What you need to do:
In the records below, find the line that contains "Arg101Lys keeps the" and the line that contains "Prediction: Yes, it matches". Set down exactly those lines and every line between them, and nothing more.

(Records contained in a dataset)

*** Block opens ***

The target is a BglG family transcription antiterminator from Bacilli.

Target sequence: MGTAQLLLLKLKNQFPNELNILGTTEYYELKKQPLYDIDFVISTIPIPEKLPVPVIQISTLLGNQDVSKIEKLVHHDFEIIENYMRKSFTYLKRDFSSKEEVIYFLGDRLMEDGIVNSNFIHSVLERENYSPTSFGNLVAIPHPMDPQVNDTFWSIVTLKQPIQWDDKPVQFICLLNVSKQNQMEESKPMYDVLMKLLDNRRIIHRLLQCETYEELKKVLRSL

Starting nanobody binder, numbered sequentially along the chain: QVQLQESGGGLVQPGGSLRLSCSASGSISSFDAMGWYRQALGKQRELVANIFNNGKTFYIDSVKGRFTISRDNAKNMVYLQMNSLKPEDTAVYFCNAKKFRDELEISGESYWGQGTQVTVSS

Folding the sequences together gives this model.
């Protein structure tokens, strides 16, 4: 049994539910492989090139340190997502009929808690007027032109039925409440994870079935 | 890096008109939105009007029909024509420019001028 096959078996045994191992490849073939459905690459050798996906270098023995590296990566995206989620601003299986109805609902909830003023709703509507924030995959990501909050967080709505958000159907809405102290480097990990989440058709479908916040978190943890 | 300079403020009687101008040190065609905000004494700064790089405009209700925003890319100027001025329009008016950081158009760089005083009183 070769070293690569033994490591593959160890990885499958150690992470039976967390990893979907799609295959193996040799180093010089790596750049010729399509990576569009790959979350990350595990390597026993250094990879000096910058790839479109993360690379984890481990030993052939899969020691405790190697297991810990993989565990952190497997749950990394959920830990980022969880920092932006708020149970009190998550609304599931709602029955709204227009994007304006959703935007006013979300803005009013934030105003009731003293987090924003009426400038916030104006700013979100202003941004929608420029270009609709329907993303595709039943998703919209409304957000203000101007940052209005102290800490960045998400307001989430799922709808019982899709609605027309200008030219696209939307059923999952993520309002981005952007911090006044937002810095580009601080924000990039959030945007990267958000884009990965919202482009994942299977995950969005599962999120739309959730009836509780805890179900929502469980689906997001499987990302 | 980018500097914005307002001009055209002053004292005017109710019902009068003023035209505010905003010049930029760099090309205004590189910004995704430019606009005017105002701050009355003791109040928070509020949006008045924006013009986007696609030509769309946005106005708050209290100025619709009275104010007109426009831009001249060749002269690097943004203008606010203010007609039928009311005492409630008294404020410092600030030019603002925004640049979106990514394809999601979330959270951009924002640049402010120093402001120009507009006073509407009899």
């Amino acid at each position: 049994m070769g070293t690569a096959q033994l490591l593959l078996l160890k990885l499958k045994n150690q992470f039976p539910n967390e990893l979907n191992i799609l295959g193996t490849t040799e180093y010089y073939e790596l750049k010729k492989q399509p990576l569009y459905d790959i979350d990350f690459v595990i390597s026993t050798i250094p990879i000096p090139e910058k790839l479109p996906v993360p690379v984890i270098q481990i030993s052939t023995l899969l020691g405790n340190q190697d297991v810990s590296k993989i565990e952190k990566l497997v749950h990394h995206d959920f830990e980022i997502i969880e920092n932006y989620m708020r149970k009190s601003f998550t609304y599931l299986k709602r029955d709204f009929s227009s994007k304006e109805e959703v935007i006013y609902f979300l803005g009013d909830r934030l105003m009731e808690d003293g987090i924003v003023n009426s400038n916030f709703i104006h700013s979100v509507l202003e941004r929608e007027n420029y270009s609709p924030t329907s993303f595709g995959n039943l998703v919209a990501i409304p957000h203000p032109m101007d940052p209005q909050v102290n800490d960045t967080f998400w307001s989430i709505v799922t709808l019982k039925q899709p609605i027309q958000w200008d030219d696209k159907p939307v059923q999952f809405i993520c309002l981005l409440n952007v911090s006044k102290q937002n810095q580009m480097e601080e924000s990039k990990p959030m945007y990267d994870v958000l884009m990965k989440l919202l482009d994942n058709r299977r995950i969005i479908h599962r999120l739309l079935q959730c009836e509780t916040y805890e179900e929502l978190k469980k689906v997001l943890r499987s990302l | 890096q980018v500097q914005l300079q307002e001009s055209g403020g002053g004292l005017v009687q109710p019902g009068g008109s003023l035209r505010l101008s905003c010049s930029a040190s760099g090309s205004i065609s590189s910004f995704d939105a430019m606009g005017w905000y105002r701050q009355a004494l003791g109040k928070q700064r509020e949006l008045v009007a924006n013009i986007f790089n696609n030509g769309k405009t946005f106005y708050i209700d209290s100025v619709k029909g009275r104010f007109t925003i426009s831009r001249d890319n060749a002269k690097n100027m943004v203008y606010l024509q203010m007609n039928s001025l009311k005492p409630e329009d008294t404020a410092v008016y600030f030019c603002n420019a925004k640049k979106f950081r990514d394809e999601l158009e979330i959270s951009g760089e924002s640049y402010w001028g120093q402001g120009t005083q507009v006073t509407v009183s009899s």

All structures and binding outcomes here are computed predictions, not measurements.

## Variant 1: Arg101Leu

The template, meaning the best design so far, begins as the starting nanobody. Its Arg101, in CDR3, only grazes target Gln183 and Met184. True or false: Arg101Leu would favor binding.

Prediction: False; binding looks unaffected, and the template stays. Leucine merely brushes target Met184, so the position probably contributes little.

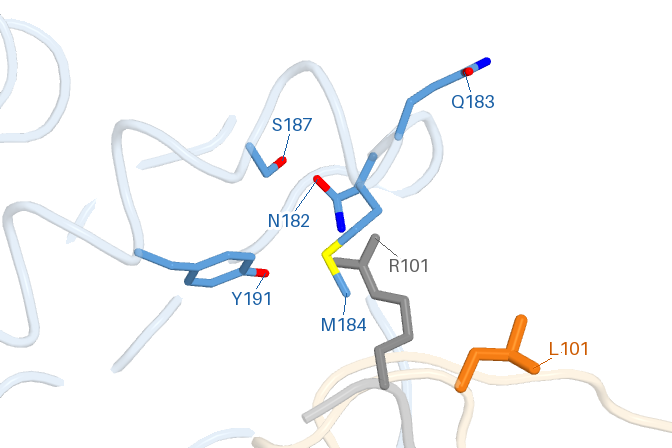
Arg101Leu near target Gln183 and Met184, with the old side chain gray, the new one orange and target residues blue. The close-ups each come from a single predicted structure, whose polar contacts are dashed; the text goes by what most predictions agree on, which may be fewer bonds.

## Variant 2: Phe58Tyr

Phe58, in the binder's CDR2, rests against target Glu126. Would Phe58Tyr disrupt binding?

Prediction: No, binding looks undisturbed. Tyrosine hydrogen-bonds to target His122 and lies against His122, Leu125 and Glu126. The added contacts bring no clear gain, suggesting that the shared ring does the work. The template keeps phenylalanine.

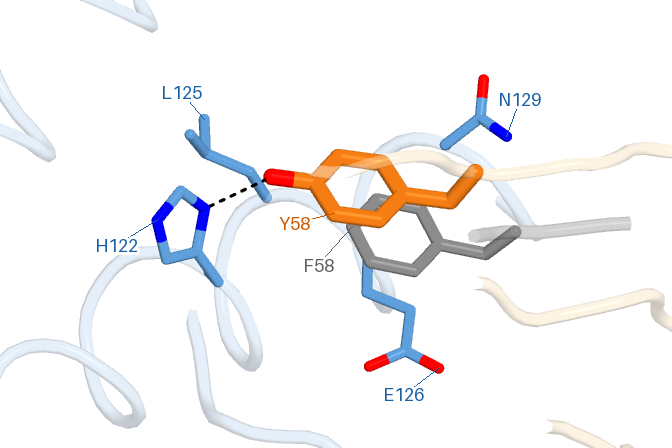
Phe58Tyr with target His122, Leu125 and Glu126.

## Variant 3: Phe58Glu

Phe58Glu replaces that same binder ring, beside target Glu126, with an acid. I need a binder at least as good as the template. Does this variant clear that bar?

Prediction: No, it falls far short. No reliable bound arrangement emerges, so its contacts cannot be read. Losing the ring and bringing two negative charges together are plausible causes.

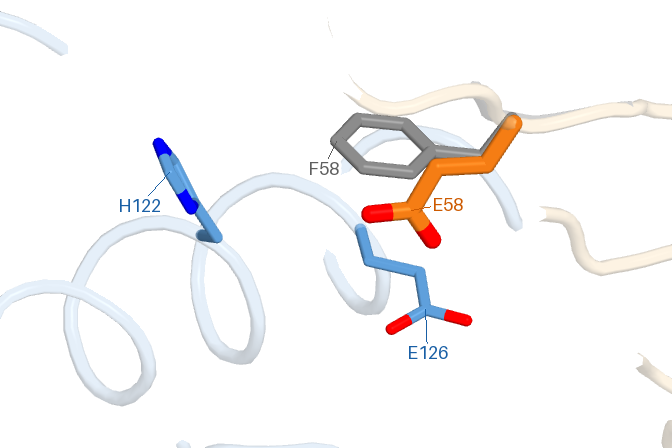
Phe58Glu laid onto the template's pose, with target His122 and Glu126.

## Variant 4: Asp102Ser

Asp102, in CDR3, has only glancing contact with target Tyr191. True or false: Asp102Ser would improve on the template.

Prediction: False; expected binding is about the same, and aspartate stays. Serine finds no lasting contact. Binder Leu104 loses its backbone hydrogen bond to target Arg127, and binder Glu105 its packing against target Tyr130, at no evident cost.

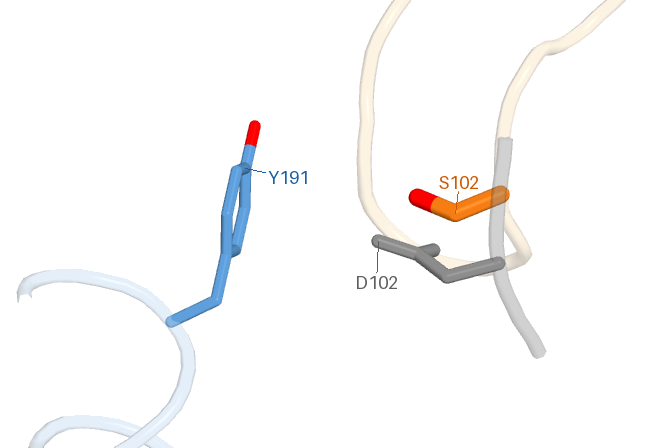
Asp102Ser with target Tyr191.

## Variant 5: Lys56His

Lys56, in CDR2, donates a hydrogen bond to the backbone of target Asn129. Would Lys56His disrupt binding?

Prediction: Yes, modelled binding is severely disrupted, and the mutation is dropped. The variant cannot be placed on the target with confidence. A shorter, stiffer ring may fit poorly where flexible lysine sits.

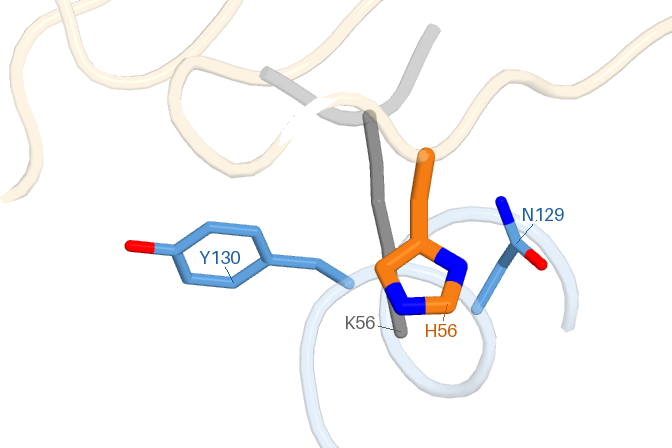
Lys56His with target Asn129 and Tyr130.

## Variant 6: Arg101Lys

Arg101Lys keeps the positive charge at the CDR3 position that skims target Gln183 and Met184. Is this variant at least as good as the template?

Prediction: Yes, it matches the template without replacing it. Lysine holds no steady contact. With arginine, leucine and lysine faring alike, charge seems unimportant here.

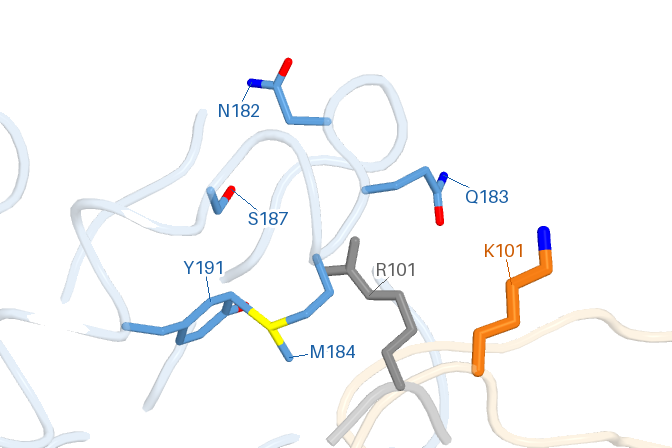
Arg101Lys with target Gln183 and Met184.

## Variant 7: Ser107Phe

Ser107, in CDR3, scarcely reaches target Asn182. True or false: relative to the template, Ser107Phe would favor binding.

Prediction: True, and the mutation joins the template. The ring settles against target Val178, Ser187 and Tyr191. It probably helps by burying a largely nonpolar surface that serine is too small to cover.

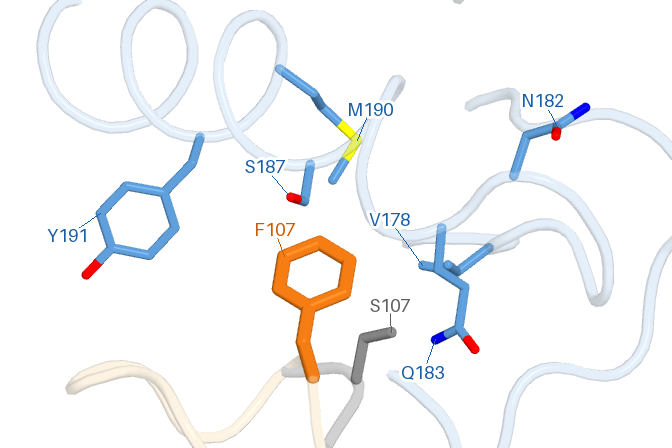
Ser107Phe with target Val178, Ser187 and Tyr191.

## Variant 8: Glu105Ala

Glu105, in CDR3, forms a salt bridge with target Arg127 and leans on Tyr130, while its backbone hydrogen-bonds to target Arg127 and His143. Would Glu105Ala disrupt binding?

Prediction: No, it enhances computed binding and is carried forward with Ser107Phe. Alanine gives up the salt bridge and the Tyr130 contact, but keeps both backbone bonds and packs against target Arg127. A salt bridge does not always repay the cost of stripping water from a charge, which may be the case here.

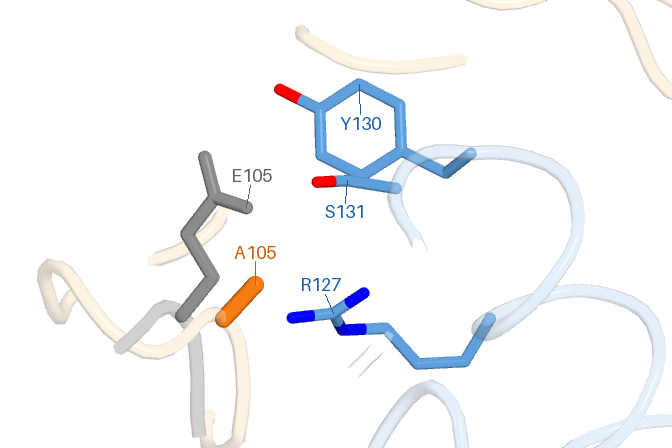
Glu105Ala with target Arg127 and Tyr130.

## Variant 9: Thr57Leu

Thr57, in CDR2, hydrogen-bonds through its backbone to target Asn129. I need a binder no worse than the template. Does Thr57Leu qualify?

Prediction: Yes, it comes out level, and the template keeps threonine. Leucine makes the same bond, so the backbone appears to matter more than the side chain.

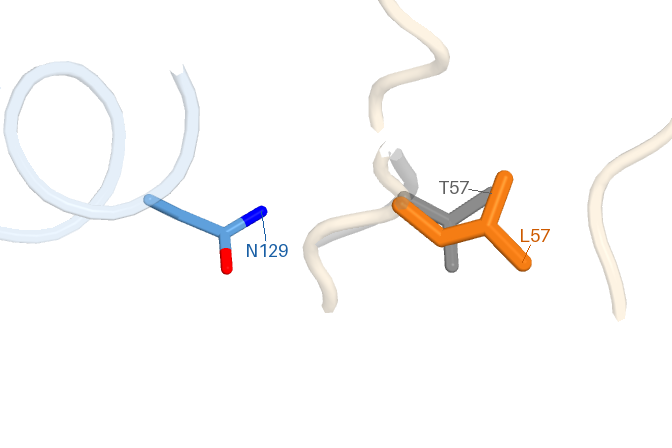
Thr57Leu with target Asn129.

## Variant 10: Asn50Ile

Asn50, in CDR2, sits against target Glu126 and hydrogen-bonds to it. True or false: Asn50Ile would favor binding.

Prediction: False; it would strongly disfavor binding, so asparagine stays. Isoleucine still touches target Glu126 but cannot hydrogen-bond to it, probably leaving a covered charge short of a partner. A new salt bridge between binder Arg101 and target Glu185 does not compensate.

*** Block closes ***

Response to this task:
Arg101Lys keeps the positive charge at the CDR3 position that skims target Gln183 and Met184. Is this variant at least as good as the template?

Prediction: Yes, it matches the template without replacing it. Lysine holds no steady contact. With arginine, leucine and lysine faring alike, charge seems unimportant here.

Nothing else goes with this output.